Prompt
Look below for the line that has "## Design 1"; output exactly from it through the line that has "## Design 2", and leave the pictures out.
>>
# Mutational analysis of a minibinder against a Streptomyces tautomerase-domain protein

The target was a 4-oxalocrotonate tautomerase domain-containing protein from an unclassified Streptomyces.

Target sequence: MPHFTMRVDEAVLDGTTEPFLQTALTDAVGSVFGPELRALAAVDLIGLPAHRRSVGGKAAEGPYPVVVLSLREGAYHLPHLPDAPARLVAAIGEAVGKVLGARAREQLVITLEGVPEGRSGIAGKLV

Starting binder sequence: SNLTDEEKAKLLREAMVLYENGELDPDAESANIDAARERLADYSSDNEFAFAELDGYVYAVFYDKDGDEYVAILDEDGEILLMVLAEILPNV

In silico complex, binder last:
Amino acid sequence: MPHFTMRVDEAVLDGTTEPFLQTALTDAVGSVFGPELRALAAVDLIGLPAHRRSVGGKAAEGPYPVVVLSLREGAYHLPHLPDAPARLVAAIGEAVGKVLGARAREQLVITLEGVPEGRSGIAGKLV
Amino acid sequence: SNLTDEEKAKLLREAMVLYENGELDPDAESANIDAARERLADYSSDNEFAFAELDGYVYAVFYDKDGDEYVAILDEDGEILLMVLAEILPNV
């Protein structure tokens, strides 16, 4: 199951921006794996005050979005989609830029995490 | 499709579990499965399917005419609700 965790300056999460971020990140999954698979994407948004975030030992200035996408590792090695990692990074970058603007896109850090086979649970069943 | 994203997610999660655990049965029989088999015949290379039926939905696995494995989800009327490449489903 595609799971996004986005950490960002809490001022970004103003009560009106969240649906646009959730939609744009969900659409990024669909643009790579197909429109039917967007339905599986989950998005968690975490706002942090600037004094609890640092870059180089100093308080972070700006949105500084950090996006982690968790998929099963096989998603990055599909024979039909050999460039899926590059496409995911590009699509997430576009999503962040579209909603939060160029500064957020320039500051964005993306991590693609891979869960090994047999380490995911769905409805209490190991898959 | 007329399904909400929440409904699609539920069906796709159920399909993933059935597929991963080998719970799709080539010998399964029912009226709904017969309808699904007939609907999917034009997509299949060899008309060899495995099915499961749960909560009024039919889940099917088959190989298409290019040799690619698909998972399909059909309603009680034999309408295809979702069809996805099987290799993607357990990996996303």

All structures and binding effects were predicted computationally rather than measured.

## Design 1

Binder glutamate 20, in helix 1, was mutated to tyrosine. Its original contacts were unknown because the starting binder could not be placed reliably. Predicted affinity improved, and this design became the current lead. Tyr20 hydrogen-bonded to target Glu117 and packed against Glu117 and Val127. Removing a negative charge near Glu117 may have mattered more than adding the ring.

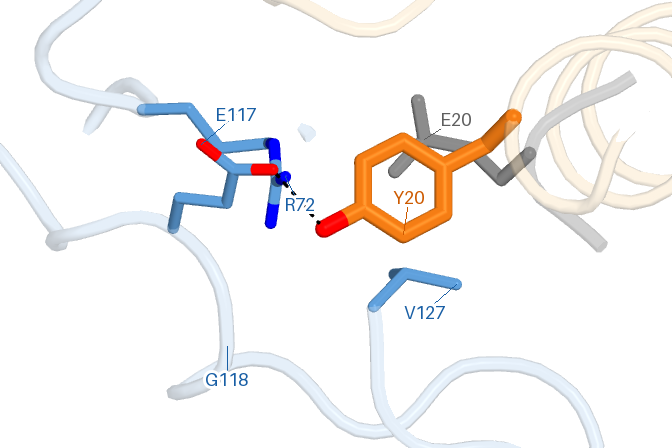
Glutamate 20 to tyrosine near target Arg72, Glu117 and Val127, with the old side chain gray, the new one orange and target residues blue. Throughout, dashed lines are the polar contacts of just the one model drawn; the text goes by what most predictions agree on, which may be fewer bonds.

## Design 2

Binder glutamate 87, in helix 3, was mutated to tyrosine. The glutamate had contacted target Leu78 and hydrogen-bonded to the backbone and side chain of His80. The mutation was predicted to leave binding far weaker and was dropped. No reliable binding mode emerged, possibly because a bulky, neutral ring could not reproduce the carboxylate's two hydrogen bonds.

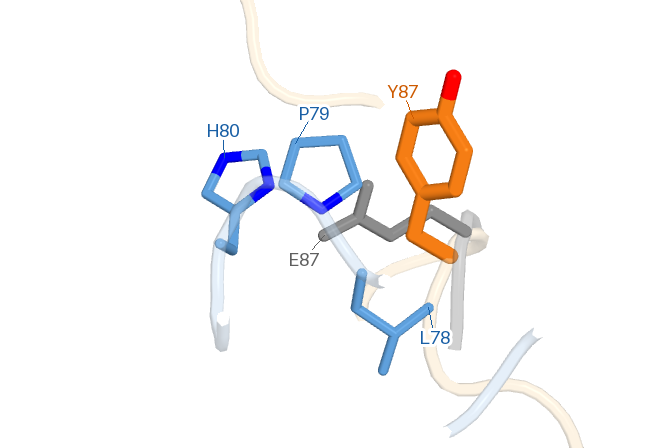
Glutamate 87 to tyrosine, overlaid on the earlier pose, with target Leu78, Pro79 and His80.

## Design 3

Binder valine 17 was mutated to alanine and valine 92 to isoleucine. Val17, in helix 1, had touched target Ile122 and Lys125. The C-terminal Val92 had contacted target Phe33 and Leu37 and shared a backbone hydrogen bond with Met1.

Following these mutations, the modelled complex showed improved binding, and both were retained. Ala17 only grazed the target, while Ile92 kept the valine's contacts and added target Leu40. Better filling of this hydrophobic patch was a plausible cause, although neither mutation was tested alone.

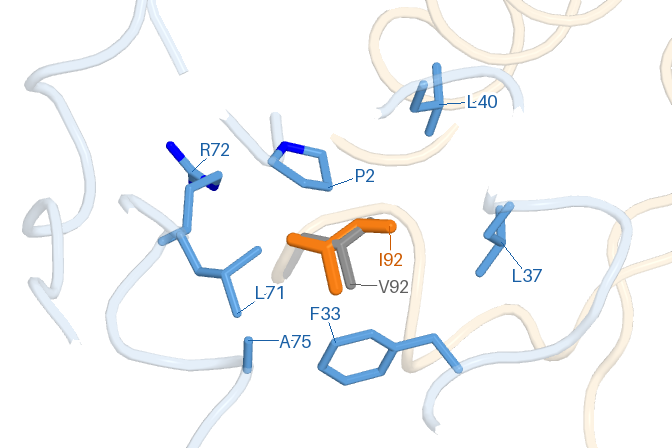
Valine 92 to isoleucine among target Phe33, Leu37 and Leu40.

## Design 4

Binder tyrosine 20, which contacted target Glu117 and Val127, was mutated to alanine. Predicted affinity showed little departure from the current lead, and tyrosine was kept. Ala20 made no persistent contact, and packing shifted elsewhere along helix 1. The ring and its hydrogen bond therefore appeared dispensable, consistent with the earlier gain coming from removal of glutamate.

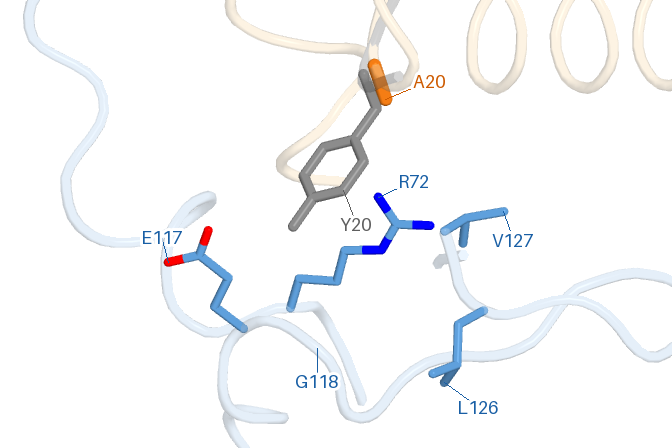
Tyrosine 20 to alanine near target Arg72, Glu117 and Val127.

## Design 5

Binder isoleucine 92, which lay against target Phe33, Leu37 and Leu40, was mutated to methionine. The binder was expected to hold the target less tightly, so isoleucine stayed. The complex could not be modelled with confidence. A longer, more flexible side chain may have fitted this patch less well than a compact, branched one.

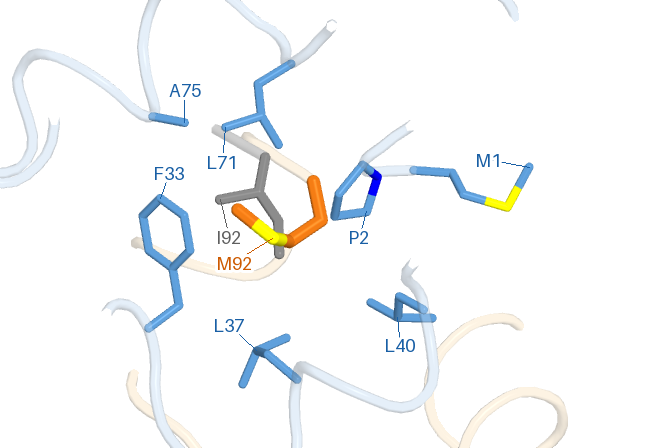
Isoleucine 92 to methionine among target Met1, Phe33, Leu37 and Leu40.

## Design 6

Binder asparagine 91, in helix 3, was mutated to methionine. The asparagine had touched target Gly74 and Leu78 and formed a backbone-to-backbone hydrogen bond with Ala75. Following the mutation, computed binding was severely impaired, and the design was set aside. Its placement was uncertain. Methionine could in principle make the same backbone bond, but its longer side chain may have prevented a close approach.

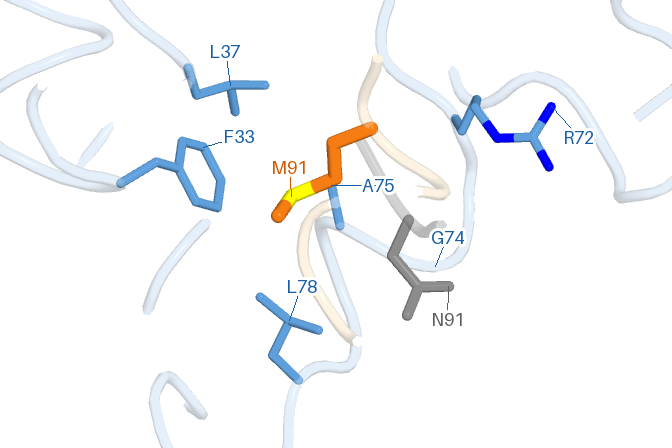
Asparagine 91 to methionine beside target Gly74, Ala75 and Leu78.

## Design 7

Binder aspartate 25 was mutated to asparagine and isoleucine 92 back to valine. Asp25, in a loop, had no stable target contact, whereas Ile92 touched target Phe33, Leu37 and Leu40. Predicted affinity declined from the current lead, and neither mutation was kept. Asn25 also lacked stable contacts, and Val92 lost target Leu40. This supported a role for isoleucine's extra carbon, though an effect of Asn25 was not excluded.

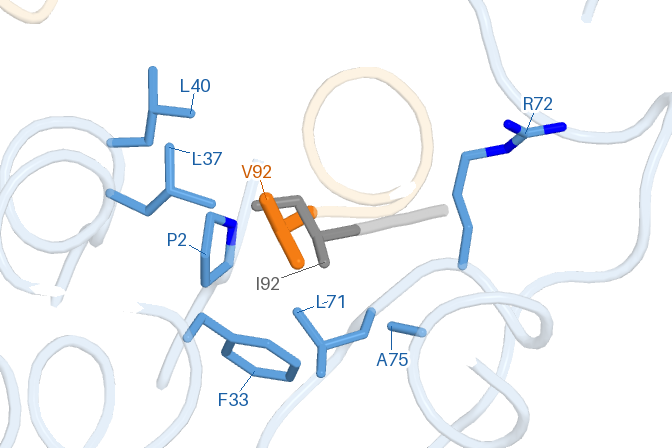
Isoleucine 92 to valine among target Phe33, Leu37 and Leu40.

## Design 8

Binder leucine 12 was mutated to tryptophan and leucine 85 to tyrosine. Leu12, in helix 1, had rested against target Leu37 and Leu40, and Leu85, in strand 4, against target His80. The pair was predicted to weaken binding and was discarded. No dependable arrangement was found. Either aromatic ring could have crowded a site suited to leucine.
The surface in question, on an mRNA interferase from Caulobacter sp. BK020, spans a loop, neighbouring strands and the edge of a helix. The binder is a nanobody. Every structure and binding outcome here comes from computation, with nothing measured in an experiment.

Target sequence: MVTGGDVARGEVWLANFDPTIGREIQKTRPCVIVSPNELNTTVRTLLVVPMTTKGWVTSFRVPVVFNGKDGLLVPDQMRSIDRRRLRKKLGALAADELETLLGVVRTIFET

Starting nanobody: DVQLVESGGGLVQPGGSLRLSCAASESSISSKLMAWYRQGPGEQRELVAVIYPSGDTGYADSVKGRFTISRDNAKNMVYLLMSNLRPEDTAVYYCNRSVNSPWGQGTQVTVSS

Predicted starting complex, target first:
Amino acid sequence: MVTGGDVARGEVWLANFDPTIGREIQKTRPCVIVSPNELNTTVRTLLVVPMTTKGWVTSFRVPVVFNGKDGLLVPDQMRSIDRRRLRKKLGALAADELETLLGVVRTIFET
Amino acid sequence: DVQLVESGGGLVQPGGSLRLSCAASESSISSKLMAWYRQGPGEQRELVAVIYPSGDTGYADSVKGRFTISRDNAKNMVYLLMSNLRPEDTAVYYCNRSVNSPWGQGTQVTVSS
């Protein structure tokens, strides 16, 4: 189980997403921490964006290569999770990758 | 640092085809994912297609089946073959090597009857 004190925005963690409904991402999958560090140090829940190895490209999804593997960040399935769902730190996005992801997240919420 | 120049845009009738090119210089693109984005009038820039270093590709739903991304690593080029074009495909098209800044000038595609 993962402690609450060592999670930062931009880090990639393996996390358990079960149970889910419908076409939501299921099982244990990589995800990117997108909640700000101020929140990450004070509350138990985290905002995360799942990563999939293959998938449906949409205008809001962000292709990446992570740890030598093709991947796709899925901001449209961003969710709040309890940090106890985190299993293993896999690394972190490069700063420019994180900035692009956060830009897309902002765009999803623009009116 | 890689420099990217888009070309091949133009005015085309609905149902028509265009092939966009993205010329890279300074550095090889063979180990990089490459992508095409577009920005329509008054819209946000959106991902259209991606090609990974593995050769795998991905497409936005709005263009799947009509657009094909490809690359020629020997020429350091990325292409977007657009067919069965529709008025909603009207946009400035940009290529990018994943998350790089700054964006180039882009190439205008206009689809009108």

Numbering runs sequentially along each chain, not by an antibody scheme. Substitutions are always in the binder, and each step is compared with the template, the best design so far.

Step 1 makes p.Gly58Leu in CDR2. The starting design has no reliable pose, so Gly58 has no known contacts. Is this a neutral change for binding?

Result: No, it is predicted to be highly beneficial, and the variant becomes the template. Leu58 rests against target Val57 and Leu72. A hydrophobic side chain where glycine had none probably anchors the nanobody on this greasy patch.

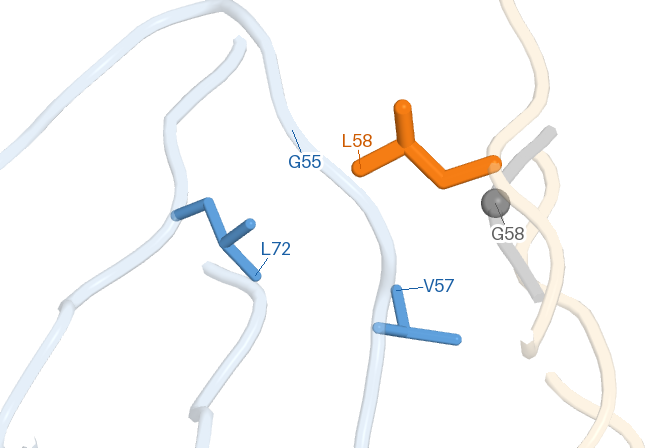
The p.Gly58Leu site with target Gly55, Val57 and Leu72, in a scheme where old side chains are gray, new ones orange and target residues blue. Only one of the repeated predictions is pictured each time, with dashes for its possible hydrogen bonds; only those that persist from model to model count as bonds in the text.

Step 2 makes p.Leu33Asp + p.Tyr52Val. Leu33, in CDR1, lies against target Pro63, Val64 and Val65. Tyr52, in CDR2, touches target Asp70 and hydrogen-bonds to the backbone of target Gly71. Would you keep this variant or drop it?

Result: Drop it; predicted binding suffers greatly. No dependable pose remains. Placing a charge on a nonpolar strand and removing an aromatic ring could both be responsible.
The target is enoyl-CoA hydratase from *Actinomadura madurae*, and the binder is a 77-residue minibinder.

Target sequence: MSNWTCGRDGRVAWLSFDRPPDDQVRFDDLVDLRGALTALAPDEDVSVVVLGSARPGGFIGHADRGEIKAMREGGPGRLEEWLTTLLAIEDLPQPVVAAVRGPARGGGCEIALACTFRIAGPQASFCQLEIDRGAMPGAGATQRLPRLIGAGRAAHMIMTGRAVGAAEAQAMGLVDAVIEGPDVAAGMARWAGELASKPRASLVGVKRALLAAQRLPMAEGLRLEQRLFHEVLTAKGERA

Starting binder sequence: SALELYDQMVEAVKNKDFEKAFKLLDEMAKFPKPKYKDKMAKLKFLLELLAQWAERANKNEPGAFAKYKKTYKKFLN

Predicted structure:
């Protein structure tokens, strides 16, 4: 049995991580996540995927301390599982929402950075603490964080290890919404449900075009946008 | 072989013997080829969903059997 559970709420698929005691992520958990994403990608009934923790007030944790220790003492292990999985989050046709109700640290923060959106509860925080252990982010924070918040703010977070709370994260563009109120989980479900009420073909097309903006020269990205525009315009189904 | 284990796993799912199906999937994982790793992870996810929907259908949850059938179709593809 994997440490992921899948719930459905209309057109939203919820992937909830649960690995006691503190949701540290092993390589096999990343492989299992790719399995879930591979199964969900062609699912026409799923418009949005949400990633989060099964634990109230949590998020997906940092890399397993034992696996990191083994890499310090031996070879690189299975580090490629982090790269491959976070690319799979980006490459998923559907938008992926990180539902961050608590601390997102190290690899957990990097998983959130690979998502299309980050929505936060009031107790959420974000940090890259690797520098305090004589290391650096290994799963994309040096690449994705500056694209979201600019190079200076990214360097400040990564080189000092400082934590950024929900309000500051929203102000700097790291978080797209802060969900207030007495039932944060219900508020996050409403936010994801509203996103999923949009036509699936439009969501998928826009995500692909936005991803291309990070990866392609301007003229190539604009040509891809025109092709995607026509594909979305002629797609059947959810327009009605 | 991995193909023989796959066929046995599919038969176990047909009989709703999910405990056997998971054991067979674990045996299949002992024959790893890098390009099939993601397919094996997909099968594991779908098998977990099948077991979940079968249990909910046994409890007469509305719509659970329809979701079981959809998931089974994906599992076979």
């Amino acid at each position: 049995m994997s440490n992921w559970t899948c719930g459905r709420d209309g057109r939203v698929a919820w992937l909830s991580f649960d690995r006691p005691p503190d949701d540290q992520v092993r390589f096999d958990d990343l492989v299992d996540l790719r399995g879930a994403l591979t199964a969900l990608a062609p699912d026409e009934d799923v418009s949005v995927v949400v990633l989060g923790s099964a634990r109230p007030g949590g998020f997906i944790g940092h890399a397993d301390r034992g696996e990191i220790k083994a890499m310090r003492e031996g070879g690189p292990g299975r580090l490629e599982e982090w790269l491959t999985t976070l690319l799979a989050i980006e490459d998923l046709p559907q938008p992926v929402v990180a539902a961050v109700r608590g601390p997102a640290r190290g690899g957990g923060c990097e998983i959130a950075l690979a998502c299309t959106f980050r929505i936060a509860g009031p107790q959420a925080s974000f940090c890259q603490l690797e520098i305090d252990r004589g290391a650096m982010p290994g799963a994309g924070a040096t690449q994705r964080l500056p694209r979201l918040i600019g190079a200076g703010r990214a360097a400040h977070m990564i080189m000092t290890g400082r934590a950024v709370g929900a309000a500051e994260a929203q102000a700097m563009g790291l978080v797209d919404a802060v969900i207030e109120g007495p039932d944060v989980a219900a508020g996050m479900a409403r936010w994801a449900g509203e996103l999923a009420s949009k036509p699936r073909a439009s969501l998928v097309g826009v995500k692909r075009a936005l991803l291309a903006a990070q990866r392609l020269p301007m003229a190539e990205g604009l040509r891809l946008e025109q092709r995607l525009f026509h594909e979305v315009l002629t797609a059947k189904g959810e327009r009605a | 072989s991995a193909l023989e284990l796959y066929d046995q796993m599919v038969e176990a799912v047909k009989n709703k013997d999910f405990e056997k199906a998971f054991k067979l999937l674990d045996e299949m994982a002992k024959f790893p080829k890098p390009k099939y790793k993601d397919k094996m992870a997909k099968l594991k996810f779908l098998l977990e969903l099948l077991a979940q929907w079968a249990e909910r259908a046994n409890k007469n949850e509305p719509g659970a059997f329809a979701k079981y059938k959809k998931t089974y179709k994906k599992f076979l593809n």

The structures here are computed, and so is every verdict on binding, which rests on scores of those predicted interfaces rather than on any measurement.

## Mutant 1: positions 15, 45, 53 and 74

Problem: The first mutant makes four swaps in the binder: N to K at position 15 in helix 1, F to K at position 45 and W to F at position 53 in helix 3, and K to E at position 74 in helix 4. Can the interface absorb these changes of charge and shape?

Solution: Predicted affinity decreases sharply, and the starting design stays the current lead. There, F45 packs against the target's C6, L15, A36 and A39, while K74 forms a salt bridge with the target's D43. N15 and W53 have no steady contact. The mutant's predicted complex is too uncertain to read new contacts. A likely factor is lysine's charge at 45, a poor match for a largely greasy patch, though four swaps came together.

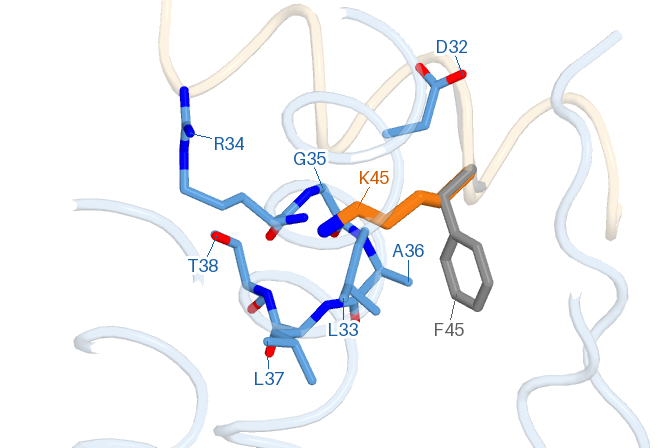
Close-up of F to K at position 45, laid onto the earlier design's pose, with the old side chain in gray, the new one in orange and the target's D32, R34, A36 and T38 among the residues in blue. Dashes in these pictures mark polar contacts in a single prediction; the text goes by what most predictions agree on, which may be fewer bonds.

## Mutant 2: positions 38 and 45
<<
Solution to this task
## Design 1

Binder glutamate 20, in helix 1, was mutated to tyrosine. Its original contacts were unknown because the starting binder could not be placed reliably. Predicted affinity improved, and this design became the current lead. Tyr20 hydrogen-bonded to target Glu117 and packed against Glu117 and Val127. Removing a negative charge near Glu117 may have mattered more than adding the ring.

Glutamate 20 to tyrosine near target Arg72, Glu117 and Val127, with the old side chain gray, the new one orange and target residues blue. Throughout, dashed lines are the polar contacts of just the one model drawn; the text goes by what most predictions agree on, which may be fewer bonds.

## Design 2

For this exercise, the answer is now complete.